Denise Bradley, a spokeswoman for Teva in North Wales, Pennsylvania, said the company doesn’t comment on market rumors.
Speculation is mounting that other drug companies will follow Actavis because they need to make acquisitions to grow and because Teva’s valuation is attractive, Kolbert said.
Teva trades at 10.9 times estimated earnings, the second- lowest valuation among 11 global generics makers tracked by Bloomberg and a 42 percent discount to the average.
“You have four large players and Teva is one of them. The thinking is that that could shrink down to three players at some point,” Kevin Kedra, a health-care analyst at Rye, New York- based Gabelli & Co., said in a Feb. 21 telephone interview. “Whether it’s a buyer or a seller, consolidation is usually pretty good for a stock.”

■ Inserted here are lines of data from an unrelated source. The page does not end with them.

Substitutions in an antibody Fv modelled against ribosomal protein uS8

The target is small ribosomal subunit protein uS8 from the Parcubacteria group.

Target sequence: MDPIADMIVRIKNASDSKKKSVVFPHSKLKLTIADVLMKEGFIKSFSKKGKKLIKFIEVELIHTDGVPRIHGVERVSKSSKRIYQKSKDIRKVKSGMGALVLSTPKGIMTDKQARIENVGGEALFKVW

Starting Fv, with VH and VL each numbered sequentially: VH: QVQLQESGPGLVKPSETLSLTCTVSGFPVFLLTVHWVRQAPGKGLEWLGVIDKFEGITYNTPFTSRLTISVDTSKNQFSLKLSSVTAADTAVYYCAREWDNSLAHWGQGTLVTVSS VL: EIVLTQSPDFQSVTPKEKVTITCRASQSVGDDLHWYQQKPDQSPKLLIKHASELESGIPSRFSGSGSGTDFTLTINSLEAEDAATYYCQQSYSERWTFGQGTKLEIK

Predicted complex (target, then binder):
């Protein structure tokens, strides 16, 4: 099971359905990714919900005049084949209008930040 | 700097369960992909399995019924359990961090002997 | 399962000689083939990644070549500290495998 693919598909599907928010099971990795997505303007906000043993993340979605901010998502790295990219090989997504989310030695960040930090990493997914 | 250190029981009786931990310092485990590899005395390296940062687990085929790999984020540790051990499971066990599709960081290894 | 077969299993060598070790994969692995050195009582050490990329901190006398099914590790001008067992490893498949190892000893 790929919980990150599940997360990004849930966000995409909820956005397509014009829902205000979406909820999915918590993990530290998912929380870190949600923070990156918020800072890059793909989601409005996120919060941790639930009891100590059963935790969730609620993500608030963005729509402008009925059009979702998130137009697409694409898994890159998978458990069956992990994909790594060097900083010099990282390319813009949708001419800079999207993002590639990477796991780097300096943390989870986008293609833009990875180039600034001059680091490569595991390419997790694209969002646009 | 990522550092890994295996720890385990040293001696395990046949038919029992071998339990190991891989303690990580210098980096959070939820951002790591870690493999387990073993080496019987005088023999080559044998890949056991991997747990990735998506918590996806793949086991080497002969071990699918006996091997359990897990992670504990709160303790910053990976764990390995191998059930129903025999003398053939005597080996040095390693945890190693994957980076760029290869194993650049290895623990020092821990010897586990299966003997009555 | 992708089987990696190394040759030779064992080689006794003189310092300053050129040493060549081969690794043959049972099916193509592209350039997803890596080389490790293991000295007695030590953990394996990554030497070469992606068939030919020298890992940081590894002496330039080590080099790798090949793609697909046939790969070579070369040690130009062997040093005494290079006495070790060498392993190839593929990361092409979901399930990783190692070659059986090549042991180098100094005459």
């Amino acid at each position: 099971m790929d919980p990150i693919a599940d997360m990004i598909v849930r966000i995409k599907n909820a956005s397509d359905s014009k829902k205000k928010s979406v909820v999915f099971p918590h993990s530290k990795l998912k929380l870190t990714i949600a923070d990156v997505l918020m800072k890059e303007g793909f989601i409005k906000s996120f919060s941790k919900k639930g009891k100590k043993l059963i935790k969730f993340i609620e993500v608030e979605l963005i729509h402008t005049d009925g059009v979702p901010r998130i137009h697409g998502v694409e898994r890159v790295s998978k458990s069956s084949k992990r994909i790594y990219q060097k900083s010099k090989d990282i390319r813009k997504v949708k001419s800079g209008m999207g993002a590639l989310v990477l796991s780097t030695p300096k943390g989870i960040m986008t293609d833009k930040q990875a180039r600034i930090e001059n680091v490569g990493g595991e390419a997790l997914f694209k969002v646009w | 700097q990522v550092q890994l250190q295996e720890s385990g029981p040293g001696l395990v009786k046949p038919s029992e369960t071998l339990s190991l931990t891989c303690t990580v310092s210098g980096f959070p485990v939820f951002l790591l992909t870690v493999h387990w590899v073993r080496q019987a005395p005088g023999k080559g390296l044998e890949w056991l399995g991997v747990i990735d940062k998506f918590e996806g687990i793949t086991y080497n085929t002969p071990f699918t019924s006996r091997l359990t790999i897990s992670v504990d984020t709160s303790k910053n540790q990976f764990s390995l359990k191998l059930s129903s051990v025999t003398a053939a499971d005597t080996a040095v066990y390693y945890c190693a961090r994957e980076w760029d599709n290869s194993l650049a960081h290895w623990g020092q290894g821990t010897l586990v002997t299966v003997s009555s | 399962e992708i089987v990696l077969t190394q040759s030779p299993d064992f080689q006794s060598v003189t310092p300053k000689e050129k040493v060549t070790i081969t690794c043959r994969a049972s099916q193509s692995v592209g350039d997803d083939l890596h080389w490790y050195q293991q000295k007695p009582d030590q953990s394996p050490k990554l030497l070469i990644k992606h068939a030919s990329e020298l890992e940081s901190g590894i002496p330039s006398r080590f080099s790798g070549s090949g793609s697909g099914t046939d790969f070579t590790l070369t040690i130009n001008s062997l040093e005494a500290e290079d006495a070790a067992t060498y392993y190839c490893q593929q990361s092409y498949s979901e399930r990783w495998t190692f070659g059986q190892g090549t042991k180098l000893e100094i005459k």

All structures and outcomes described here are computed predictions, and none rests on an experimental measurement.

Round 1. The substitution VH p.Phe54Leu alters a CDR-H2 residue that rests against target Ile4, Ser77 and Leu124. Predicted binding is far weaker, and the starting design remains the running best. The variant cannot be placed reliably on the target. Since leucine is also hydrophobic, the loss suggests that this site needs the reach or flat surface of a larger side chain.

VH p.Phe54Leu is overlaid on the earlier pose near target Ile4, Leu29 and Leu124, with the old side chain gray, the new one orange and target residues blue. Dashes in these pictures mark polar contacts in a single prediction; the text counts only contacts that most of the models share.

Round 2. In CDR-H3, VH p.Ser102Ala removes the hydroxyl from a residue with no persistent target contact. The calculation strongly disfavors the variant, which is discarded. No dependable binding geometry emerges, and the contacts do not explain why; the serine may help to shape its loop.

Shares of Parsippany, New Jersey-based Actavis jumped 14 percent last week, the most since October 2008. Mylan Inc., based in Canonsburg, Pennsylvania, and Sandoz AG, a unit of Basel-based Novartis AG, are the other two pharmaceutical companies considered ripe for consolidation, Kedra said.
Teva will shrink the size of its board and work to boost the number of directors with global pharmaceutical experience, the company said in a Jan. 22 statement. New CEO Erez Vigodman is streamlining operations to boost earnings amid setbacks for the company’s multiple-sclerosis treatments.
The company said last month it won U.S. approval for a longer-acting version of MS treatment Copaxone, bolstering efforts to defend its best-selling product which analysts say contributes to more than 50 percent of profit. It also won the backing of a European Medicines Agency committee on Feb. 21 for a new version of lung therapy Symbicort, paving the way for competition to one of London-based AstraZeneca Plc’s best- selling drugs.
Soros Fund Management LLC, the family office of billionaire Soros, boosted its stake in Teva, according to a filing with the U.S. Securities and Exchange Commission on Feb. 14, making the Israeli drugmaker its largest holding in the fourth quarter. Teva’s fourth-quarter earnings climbed 5.5 percent, beating analyst estimates, as sales of the Treanda cancer treatment rose, the company said Feb. 6.
“People are saying, ‘Look at everything Teva has to offer,’” Kolbert said. “Here’s a global company that’s got a great generic business, that’s a low cost provider, very efficiently run, and on top of it they have a pipeline” of new drugs.
The Bloomberg Israel-US gauge rose to 114.11 last week, extending this year’s advance to 2.6 percent. That compares with a 0.4 percent slump for the TA-25 gauge.